#### INPUT
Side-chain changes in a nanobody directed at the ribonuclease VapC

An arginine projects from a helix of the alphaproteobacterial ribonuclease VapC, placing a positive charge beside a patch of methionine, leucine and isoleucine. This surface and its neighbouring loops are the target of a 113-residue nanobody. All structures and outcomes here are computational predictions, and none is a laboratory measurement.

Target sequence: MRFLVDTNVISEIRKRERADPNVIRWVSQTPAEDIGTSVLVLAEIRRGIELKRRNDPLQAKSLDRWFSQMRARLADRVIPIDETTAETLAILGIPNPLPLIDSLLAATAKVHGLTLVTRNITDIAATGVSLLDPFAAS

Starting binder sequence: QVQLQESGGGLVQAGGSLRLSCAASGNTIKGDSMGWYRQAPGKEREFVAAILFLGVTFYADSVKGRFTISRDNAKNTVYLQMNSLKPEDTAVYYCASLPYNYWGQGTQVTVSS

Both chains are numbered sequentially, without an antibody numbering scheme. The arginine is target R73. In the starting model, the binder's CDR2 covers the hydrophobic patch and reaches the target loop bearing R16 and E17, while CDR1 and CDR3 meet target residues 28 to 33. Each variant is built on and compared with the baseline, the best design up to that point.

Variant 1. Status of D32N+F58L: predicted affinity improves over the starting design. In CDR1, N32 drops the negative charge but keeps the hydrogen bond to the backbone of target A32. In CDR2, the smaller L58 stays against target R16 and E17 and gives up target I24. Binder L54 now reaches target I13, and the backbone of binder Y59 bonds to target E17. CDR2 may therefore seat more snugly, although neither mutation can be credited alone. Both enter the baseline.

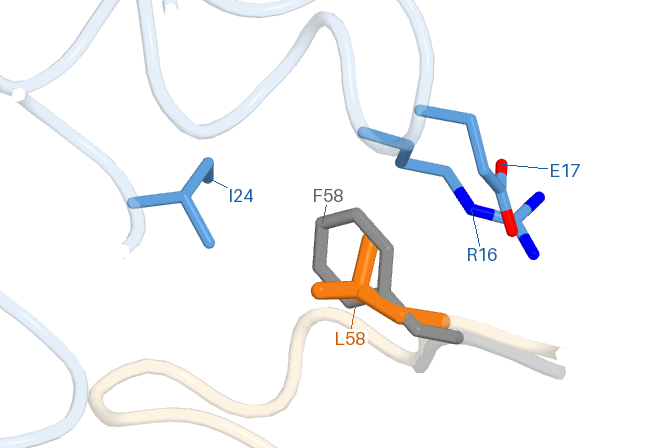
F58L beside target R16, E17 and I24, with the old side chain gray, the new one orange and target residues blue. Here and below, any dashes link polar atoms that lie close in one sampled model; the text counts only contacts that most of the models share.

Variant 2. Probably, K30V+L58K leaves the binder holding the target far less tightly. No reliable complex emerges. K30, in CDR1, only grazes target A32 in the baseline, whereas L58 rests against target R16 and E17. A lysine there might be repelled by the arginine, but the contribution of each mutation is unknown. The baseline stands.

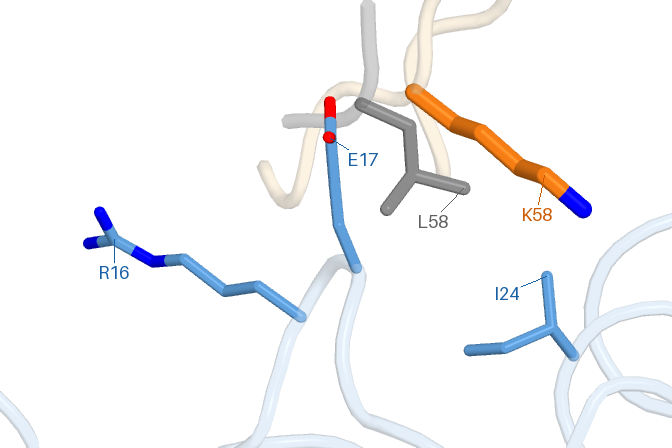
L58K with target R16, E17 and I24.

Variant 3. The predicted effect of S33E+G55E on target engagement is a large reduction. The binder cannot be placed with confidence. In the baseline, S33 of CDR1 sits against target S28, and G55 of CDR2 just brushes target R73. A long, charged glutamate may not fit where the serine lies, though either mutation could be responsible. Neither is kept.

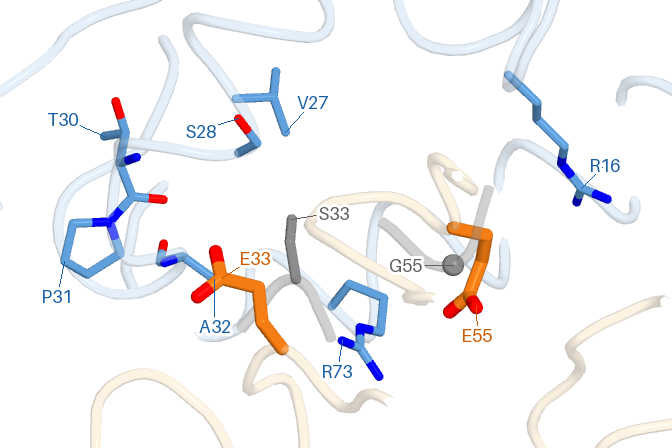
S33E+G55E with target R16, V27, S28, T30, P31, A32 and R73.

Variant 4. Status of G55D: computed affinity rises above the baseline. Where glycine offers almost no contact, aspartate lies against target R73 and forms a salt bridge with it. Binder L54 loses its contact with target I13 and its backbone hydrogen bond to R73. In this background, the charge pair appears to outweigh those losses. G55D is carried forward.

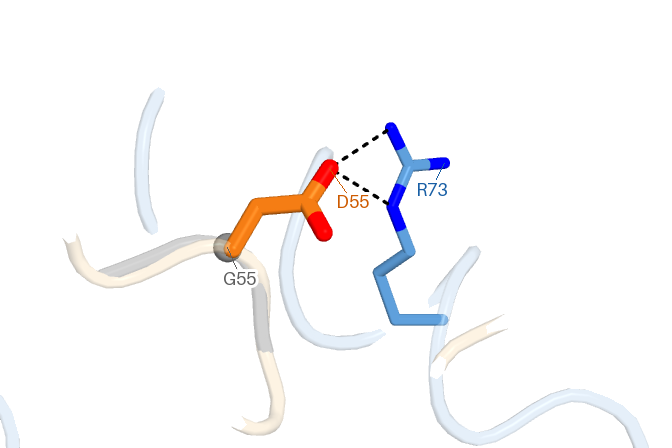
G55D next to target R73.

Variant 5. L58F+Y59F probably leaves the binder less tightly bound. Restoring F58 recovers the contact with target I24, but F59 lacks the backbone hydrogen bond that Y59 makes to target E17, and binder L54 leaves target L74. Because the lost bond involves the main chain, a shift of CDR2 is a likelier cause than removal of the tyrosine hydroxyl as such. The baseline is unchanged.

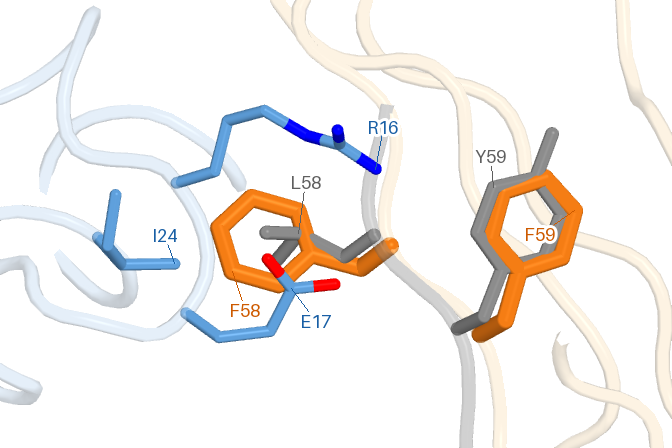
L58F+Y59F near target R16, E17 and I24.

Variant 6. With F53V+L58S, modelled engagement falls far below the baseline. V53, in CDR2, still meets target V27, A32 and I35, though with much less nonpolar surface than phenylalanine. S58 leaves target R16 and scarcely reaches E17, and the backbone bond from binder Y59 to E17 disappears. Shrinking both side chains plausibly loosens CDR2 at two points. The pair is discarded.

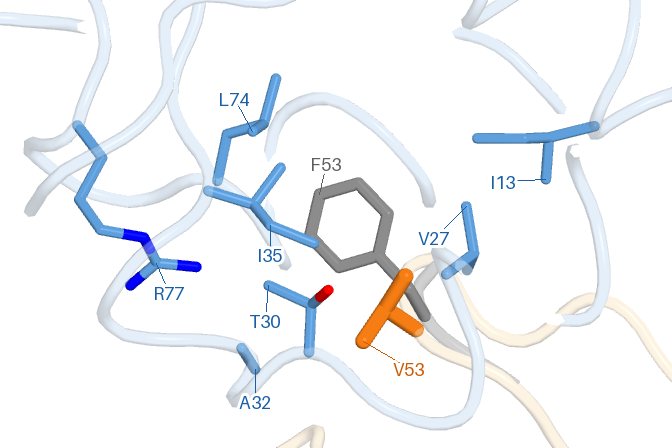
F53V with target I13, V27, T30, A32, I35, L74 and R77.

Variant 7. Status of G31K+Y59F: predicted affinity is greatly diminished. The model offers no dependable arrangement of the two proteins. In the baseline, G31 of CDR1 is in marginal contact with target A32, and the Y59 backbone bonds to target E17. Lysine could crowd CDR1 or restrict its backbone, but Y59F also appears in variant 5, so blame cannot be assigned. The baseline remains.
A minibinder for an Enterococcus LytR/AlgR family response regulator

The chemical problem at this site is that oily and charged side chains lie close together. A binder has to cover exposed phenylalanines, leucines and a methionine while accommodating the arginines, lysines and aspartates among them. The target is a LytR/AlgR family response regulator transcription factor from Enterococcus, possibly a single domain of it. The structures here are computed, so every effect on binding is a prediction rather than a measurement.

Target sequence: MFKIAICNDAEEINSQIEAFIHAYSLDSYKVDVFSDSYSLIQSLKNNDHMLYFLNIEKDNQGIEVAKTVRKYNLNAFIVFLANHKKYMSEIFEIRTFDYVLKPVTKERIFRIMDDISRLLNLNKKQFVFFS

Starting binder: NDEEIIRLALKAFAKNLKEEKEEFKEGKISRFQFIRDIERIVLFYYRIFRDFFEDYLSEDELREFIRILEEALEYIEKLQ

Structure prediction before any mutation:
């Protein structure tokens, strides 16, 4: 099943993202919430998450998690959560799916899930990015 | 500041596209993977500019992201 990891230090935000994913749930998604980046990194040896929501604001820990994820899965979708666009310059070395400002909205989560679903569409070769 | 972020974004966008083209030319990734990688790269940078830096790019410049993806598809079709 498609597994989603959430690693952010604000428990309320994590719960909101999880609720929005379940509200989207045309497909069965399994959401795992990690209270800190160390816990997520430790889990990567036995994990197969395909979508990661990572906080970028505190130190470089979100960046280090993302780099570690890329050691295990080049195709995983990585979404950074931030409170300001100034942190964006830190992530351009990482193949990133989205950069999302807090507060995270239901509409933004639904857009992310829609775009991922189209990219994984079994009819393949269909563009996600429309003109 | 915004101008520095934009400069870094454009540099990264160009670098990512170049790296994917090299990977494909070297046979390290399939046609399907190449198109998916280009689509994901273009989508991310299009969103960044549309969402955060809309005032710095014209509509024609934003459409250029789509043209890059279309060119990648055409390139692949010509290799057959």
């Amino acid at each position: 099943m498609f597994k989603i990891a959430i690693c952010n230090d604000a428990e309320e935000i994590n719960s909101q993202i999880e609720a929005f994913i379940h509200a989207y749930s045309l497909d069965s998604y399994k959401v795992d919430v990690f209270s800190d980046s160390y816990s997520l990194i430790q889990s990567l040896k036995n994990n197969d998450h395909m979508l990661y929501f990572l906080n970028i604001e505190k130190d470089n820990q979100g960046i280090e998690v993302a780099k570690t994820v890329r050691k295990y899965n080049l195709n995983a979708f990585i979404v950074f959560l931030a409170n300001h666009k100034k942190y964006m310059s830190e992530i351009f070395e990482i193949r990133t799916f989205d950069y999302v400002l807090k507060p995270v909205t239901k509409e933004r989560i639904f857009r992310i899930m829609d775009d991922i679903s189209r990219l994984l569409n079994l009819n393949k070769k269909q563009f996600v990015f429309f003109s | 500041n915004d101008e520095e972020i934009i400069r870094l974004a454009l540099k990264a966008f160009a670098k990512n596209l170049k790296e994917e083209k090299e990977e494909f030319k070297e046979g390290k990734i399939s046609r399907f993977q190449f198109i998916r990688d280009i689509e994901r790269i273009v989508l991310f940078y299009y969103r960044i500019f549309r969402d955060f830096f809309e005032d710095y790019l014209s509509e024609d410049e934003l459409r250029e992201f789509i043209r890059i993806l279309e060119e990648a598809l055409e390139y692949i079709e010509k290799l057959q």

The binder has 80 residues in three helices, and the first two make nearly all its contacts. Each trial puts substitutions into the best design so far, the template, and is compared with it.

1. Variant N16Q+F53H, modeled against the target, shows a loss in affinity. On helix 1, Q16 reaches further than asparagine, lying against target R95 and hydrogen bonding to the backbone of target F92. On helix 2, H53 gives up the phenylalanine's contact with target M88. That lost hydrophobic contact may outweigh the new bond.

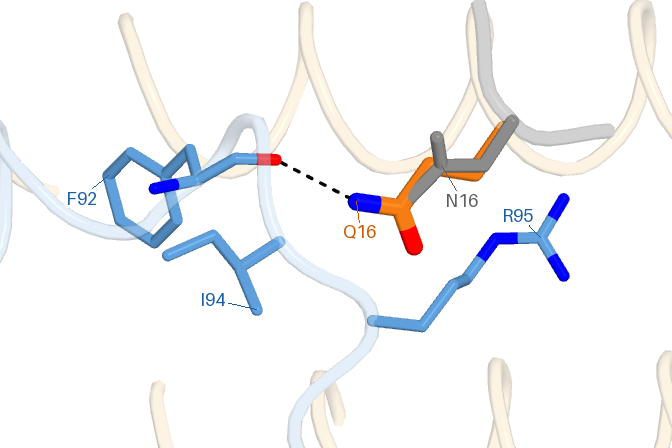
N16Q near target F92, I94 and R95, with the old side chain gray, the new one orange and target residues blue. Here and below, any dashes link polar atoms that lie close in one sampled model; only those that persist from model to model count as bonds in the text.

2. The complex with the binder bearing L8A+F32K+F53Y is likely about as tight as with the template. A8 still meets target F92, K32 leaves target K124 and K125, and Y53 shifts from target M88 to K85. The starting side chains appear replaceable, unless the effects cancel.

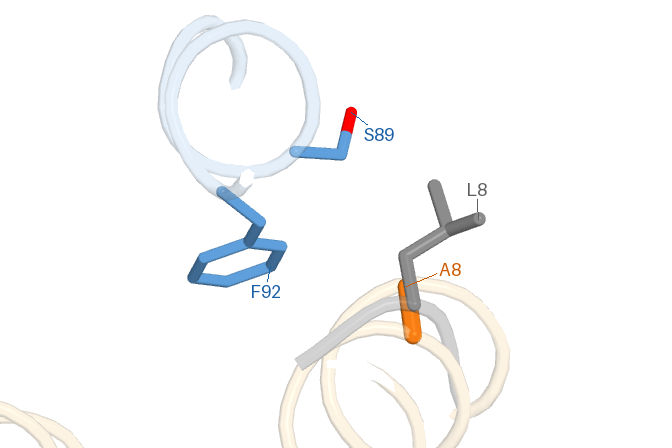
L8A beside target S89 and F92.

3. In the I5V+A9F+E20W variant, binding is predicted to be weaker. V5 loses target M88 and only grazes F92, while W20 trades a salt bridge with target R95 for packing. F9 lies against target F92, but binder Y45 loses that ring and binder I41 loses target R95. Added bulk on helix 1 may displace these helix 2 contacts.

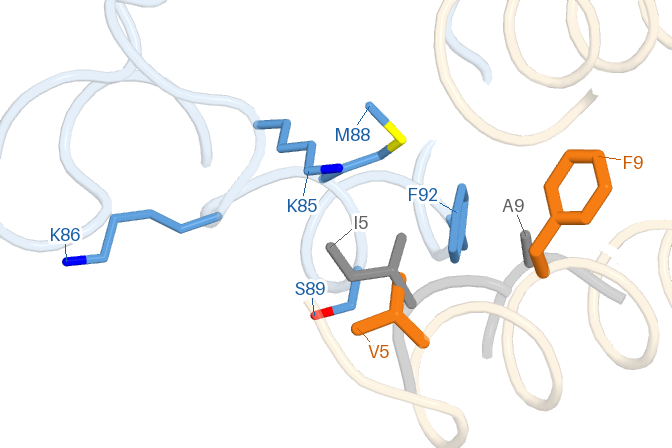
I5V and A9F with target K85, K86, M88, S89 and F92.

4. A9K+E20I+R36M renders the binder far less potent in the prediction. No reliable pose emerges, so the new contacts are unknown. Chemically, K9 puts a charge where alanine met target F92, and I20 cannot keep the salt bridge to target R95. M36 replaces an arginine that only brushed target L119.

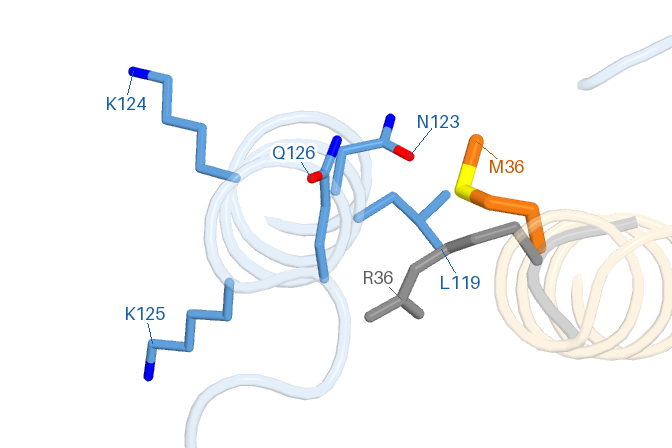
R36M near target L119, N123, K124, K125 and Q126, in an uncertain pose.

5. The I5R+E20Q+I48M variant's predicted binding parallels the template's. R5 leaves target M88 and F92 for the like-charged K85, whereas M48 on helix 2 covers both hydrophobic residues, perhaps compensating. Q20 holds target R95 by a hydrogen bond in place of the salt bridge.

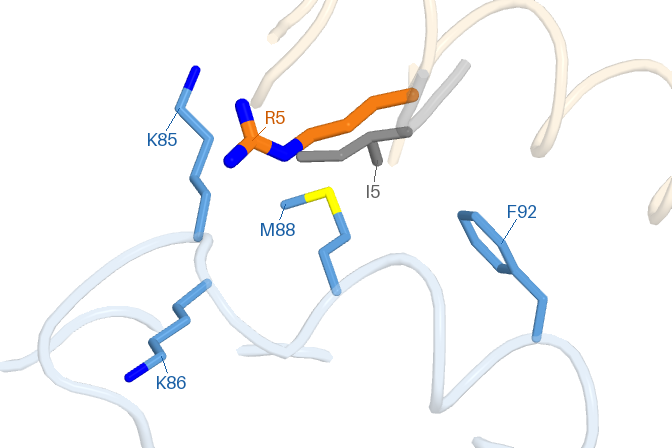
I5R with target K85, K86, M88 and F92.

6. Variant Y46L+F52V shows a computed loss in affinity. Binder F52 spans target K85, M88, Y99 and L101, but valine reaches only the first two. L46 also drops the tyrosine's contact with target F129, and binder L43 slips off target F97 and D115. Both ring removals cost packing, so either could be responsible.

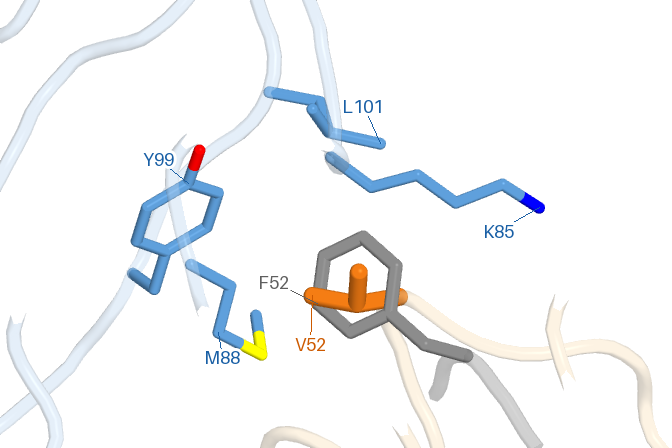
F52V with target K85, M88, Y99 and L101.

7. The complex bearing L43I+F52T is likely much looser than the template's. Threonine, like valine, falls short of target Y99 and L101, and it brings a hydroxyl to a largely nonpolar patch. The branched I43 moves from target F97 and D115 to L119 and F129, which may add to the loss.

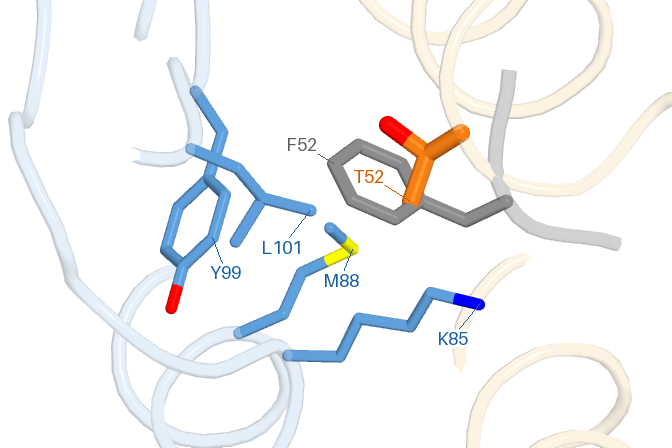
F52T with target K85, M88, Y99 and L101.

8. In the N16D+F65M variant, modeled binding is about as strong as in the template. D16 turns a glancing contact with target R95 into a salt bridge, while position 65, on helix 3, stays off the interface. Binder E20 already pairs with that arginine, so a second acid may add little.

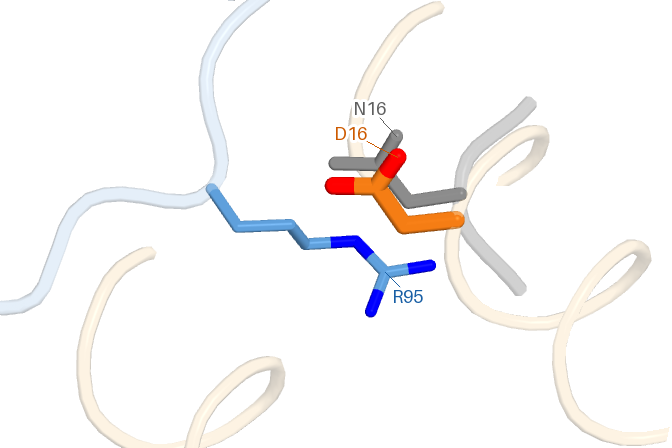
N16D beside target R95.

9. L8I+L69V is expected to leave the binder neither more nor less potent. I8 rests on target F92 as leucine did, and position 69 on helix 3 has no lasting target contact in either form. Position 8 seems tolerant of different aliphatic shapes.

#### WHAT TO DO
From the data above, pick out each line containing "first" and copy it.

#### RESULT
The binder has 80 residues in three helices, and the first two make nearly all its contacts. Each trial puts substitutions into the best design so far, the template, and is compared with it.
6. Variant Y46L+F52V shows a computed loss in affinity. Binder F52 spans target K85, M88, Y99 and L101, but valine reaches only the first two. L46 also drops the tyrosine's contact with target F129, and binder L43 slips off target F97 and D115. Both ring removals cost packing, so either could be responsible.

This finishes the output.